In that article, there is some wired concept that I can't understand, please see the section named "Dependent variables and change of variables".
In that section, there is an equation appeared with short comment about it, "This follows from the fact that the probability contained in a differential area must be invariant under change of variables. That is, (and the equation appeared)"
I can't understand what that equation means and the sentence "the probability contained in a differential area must be invariant under change of variable", especially the "invariant under change of variable". Why the probability must be invariant under change of variable? and what is the change of variable?
Could anybody give me some insight to understand that equation?

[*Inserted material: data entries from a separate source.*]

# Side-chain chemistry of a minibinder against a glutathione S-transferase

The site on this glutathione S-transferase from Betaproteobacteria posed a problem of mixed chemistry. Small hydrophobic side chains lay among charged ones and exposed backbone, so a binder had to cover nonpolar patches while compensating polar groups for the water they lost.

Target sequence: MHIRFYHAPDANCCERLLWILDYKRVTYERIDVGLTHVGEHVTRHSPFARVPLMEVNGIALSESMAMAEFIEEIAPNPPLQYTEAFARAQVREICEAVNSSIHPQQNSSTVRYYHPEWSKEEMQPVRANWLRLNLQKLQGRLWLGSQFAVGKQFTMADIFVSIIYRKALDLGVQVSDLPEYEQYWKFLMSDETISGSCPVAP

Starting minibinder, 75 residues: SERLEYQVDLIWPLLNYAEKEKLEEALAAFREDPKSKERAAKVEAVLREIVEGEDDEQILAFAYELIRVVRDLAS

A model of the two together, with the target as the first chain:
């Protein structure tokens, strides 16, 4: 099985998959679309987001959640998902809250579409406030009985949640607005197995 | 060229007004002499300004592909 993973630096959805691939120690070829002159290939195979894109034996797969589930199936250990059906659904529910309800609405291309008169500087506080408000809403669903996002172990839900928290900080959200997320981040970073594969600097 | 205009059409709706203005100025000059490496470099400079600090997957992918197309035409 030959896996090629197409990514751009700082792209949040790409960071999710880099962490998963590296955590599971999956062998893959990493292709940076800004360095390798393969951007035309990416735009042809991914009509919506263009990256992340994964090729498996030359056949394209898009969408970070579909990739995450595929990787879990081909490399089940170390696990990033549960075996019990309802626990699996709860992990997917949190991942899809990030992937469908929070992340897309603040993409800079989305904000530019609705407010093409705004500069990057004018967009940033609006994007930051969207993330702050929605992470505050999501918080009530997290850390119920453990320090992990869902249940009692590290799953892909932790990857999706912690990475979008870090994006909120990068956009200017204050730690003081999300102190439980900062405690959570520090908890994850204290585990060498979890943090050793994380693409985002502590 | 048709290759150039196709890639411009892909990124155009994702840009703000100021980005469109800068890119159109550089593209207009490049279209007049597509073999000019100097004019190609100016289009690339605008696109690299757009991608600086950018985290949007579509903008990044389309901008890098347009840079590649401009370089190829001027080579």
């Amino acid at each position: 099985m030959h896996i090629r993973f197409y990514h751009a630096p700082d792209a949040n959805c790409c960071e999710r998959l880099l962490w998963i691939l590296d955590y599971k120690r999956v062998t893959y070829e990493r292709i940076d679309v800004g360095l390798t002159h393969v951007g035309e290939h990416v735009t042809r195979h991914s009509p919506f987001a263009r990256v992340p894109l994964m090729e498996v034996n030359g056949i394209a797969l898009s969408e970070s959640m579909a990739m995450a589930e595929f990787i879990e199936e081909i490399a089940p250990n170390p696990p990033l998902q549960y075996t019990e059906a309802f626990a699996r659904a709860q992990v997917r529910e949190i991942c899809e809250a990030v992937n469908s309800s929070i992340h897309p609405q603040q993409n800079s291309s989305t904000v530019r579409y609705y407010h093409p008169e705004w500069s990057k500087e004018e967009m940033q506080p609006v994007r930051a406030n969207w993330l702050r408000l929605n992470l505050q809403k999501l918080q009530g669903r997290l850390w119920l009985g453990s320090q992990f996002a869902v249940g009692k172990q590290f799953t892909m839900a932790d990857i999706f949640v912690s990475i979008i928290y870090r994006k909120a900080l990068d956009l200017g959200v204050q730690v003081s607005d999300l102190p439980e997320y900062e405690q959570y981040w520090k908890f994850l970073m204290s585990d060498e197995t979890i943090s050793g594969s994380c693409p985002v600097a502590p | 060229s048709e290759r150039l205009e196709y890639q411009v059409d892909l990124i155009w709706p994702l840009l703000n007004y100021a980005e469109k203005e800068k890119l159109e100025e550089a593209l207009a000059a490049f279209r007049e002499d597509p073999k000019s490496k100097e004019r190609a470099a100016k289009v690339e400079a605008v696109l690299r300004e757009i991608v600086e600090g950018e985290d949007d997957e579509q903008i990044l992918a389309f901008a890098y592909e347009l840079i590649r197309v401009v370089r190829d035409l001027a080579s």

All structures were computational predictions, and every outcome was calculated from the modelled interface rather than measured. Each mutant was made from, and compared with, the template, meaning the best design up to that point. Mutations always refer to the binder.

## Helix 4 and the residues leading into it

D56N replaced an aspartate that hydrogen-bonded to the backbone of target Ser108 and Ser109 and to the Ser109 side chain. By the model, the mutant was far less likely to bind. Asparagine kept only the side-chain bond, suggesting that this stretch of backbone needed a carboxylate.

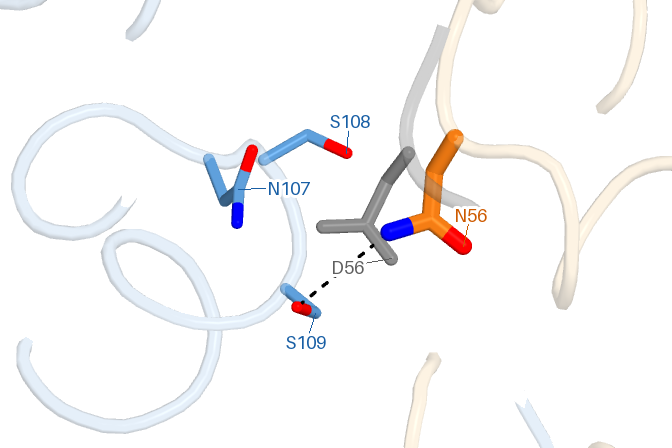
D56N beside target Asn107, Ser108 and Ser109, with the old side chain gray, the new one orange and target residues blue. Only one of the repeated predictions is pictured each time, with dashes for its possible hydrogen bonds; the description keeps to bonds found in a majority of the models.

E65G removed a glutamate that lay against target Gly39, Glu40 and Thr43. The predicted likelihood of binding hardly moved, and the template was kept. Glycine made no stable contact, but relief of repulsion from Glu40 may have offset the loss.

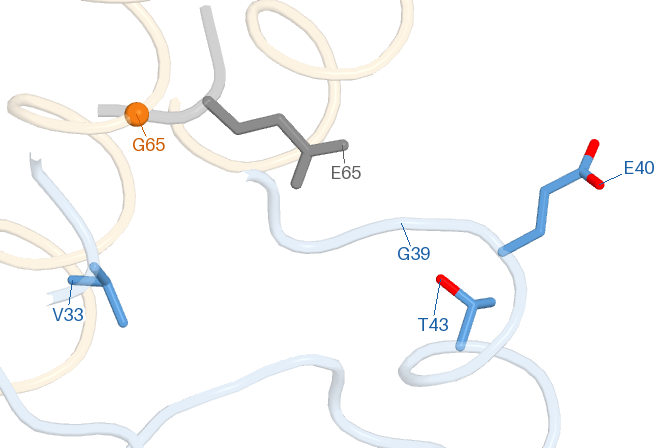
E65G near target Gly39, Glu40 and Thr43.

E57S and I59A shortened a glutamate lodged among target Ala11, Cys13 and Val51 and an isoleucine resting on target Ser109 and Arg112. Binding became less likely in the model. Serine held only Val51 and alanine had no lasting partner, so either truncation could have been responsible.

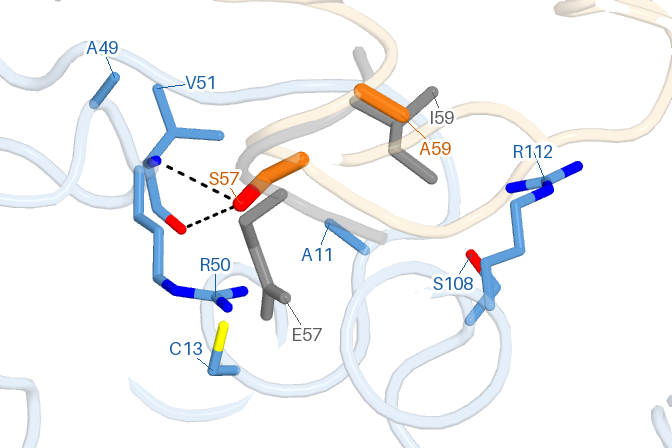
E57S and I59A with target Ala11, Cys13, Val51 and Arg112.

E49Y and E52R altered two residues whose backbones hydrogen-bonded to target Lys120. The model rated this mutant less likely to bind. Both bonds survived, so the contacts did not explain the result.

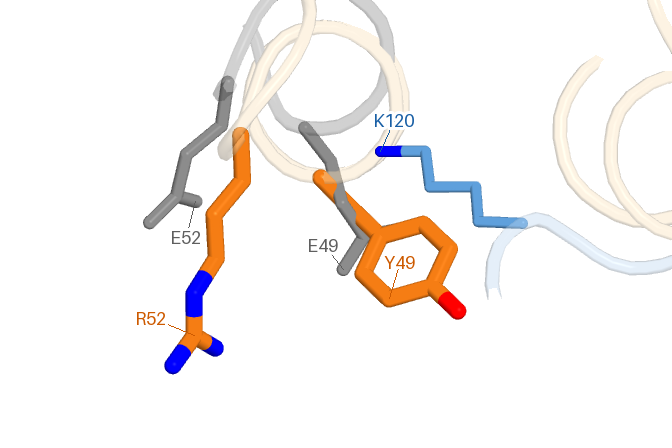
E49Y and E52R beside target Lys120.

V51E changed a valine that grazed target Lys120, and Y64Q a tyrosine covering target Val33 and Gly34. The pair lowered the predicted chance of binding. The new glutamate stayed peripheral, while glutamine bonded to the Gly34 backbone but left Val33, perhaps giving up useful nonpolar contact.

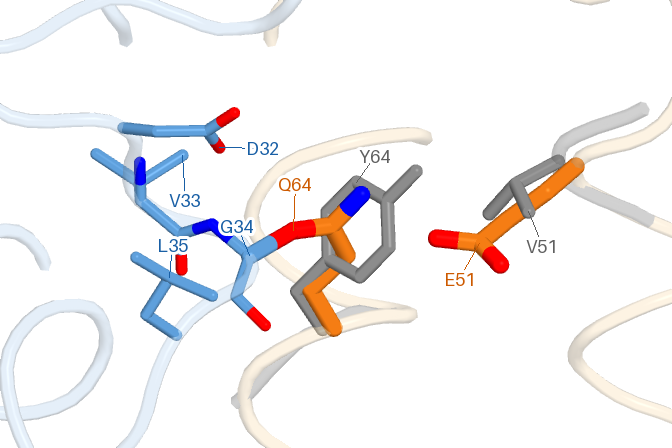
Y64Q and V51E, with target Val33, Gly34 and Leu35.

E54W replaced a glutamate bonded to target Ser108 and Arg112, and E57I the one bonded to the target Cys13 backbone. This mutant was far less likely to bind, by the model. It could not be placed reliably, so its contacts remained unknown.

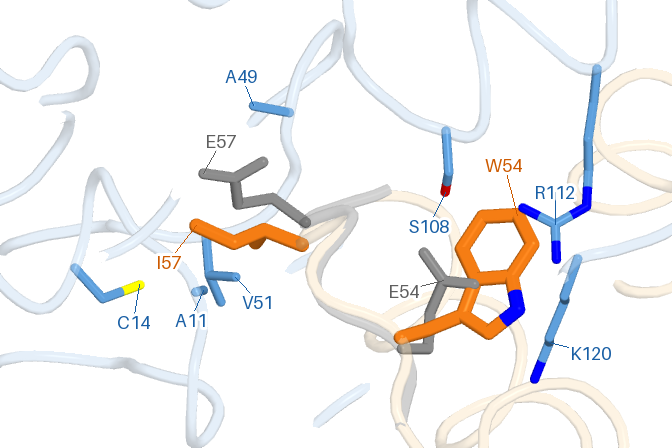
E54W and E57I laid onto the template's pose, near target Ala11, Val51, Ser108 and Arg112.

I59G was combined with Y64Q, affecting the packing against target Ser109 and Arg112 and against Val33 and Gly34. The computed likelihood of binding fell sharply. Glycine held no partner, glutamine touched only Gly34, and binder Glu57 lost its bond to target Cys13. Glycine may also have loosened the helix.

The wording is kind of throwing me off, but I think I get.
The probability of $x$ being in the infinitesimal area $dx$ is $f_X(x)dx$, because the first term $f_X$ is the probability density and the second term $dx$ is the surface of the infinitesimal area. If $g(x)$ maps values of the variable $x$ in $dx$ to values in the area $dy$, then the possibility of $y$ being in $dy$ would have to be equal to the possibility of $x$ being in $dx$. Hence
$$ f_Y(y)dy=f_X(x)dx $$
Note that the probability is expressed as a product $f_X(x)dx$ only because $dx$ is considered "small enough" for the value of $f_X$ to be considered a constant. If the area was not infinitesimal, you would have to integrate $f_X(x)dx$ over it.